_PROBLEM TO WORK ON_
Starting with the line that contains "## Candidate 1: S56A and V107I", repeat exactly every line through the last one in the records below, and leave out the pictures.

_EXCERPTED RECORDS_
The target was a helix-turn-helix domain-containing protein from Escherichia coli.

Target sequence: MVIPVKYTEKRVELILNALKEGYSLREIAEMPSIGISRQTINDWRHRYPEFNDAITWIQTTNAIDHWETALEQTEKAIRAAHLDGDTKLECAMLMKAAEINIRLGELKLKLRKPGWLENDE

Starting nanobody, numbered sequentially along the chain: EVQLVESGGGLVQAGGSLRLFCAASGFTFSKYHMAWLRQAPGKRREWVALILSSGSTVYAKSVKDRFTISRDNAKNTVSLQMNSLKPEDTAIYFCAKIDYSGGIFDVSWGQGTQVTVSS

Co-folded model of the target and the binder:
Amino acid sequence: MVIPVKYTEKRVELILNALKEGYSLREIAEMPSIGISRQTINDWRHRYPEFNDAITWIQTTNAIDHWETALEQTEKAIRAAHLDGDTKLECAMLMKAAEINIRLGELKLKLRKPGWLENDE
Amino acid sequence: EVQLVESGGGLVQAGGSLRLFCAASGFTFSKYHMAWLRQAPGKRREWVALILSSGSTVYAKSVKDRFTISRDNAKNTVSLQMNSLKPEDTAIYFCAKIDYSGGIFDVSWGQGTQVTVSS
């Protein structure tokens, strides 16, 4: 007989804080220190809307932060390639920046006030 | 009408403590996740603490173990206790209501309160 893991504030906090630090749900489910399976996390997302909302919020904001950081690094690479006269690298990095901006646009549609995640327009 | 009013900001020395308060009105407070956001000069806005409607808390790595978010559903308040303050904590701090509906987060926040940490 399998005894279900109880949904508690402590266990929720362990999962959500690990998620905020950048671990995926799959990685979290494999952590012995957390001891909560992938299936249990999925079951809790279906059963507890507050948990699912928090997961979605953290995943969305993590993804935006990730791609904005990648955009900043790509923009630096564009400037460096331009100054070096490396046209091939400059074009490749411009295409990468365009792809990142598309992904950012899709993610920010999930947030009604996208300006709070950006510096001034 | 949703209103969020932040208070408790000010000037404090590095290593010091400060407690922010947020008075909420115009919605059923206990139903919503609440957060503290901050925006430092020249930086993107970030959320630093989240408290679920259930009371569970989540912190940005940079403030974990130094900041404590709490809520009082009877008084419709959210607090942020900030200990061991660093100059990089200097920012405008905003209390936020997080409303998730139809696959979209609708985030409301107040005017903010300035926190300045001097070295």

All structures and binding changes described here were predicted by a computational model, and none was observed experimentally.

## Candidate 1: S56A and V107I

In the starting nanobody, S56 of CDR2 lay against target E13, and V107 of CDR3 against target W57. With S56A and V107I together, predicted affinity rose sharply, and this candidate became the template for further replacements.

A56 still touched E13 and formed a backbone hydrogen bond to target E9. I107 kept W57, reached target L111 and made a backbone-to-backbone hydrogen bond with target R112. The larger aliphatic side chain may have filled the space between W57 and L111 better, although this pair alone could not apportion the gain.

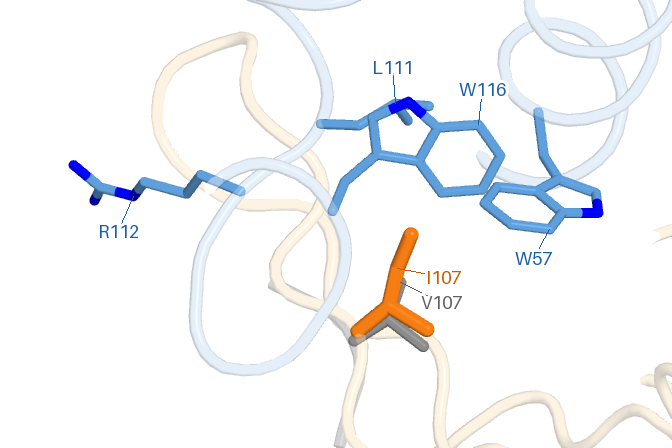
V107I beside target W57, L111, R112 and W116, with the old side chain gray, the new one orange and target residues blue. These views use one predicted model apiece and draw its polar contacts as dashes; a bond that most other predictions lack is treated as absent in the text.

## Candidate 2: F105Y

_EXERCISE RESPONSE_
## Candidate 1: S56A and V107I

In the starting nanobody, S56 of CDR2 lay against target E13, and V107 of CDR3 against target W57. With S56A and V107I together, predicted affinity rose sharply, and this candidate became the template for further replacements.

A56 still touched E13 and formed a backbone hydrogen bond to target E9. I107 kept W57, reached target L111 and made a backbone-to-backbone hydrogen bond with target R112. The larger aliphatic side chain may have filled the space between W57 and L111 better, although this pair alone could not apportion the gain.

V107I beside target W57, L111, R112 and W116, with the old side chain gray, the new one orange and target residues blue. These views use one predicted model apiece and draw its polar contacts as dashes; a bond that most other predictions lack is treated as absent in the text.

## Candidate 2: F105Y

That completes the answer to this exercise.